= Beginning of Section =

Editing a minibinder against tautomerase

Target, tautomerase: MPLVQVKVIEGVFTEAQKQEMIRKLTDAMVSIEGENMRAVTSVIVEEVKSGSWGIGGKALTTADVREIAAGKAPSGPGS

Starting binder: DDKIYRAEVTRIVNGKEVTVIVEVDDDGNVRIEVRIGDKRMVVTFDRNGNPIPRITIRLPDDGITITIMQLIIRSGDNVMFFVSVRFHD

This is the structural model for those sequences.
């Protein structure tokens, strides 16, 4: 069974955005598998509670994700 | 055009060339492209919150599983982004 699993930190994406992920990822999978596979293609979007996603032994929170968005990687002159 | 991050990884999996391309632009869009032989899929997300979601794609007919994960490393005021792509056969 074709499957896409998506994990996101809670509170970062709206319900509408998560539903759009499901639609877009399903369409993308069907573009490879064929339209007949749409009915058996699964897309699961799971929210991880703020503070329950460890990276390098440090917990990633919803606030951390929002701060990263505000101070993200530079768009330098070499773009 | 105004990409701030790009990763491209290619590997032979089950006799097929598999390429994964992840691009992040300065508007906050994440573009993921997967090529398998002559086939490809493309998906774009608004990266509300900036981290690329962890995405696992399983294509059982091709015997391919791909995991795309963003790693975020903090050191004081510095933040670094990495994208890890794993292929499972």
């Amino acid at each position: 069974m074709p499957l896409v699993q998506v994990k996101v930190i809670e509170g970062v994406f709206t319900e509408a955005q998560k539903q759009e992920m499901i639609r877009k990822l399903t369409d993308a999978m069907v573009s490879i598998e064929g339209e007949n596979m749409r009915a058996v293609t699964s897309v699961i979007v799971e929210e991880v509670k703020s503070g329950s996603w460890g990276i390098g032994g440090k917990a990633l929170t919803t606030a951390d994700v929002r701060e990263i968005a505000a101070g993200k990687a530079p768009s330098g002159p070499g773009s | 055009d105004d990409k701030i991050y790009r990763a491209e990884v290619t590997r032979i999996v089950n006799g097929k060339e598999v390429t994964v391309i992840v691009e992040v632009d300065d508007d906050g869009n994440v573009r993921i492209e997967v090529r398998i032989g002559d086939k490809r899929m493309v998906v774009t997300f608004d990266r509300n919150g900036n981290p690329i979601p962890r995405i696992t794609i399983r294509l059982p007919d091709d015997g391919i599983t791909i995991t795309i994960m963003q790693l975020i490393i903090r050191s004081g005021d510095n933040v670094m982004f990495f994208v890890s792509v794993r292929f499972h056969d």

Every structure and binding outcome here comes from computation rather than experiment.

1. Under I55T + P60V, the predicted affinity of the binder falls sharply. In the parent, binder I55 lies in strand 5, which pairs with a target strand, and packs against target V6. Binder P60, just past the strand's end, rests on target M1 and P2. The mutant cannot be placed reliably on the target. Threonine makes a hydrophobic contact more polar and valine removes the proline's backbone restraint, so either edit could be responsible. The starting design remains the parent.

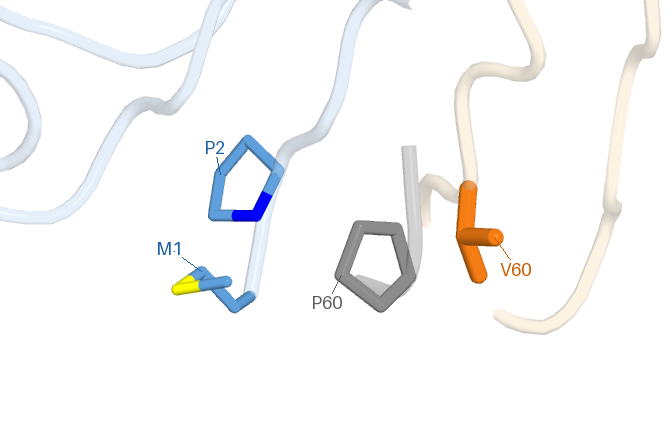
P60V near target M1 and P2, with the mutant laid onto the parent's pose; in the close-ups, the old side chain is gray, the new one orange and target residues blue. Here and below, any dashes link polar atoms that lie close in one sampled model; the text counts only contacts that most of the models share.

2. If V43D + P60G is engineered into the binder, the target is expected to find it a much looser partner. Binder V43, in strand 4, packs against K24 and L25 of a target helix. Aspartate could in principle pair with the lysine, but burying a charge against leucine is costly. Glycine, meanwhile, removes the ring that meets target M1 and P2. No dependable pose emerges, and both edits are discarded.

= End of Section =
= Beginning of Section =

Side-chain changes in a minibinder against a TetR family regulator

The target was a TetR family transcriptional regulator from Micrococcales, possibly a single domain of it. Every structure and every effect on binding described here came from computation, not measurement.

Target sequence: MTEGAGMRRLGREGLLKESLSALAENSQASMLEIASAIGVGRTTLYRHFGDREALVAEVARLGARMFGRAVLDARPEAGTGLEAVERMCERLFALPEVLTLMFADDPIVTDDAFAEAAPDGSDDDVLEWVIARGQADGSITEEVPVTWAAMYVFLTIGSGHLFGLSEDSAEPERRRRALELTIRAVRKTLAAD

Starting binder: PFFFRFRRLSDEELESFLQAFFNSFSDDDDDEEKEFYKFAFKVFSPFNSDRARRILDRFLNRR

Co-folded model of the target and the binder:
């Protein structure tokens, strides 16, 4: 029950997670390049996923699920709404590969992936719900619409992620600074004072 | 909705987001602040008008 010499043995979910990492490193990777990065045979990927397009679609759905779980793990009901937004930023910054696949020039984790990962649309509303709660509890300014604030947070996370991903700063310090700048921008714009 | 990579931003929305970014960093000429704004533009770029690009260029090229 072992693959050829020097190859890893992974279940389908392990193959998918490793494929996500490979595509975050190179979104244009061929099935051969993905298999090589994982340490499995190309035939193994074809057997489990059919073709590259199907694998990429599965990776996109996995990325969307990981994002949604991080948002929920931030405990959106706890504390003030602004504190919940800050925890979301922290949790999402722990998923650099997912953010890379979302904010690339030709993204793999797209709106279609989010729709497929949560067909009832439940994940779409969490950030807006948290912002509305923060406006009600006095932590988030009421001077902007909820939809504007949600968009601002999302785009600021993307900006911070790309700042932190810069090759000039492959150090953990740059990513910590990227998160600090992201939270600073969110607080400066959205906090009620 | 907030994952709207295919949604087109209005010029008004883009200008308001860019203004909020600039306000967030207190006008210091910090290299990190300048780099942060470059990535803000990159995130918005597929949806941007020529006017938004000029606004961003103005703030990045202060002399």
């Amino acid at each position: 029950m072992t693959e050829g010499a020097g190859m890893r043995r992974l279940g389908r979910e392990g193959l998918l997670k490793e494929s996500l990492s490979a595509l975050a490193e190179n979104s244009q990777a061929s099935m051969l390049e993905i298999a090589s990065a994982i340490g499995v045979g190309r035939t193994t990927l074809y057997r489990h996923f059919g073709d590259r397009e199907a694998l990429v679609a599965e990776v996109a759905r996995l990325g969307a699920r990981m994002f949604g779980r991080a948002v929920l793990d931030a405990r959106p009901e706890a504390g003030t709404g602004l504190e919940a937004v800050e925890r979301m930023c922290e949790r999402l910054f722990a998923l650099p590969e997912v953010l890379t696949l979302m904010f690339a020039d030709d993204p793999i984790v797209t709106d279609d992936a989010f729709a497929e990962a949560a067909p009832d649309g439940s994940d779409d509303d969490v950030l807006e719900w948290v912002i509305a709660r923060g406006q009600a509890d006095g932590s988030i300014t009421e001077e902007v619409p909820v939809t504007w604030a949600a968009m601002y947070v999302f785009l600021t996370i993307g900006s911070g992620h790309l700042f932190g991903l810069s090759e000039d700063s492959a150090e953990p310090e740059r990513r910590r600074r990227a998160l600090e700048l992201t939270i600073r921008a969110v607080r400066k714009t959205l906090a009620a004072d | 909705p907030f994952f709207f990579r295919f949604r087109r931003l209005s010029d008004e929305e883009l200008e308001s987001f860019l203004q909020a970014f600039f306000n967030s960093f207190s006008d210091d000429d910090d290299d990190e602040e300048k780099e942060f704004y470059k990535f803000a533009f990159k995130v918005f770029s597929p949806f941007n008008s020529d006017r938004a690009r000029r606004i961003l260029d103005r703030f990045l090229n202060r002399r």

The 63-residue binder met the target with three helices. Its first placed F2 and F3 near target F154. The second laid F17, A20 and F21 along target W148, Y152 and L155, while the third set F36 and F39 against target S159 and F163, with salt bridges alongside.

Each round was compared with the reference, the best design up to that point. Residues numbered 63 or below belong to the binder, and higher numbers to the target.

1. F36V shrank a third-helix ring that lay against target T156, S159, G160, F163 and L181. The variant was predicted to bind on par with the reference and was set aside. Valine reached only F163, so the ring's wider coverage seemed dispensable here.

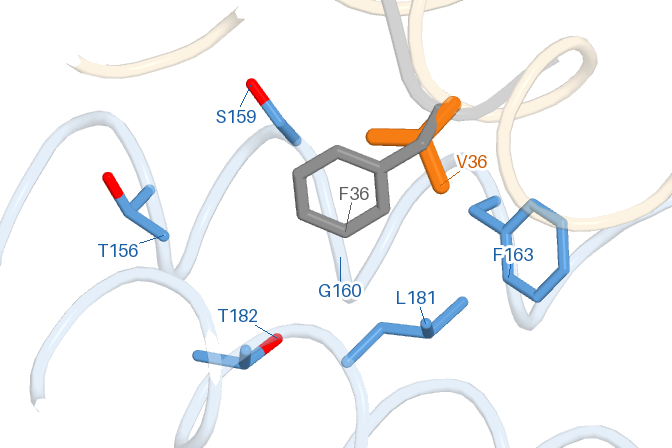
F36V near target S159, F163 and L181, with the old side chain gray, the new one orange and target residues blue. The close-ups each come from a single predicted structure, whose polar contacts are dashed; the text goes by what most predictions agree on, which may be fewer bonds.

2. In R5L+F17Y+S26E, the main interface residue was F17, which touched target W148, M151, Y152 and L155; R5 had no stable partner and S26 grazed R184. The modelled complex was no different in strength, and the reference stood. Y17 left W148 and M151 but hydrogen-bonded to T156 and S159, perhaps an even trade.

= End of Section =

• _Assigned task_: In the records above, collect each line with "below".

• _Answer space_:
P60V near target M1 and P2, with the mutant laid onto the parent's pose; in the close-ups, the old side chain is gray, the new one orange and target residues blue. Here and below, any dashes link polar atoms that lie close in one sampled model; the text counts only contacts that most of the models share.
Each round was compared with the reference, the best design up to that point. Residues numbered 63 or below belong to the binder, and higher numbers to the target.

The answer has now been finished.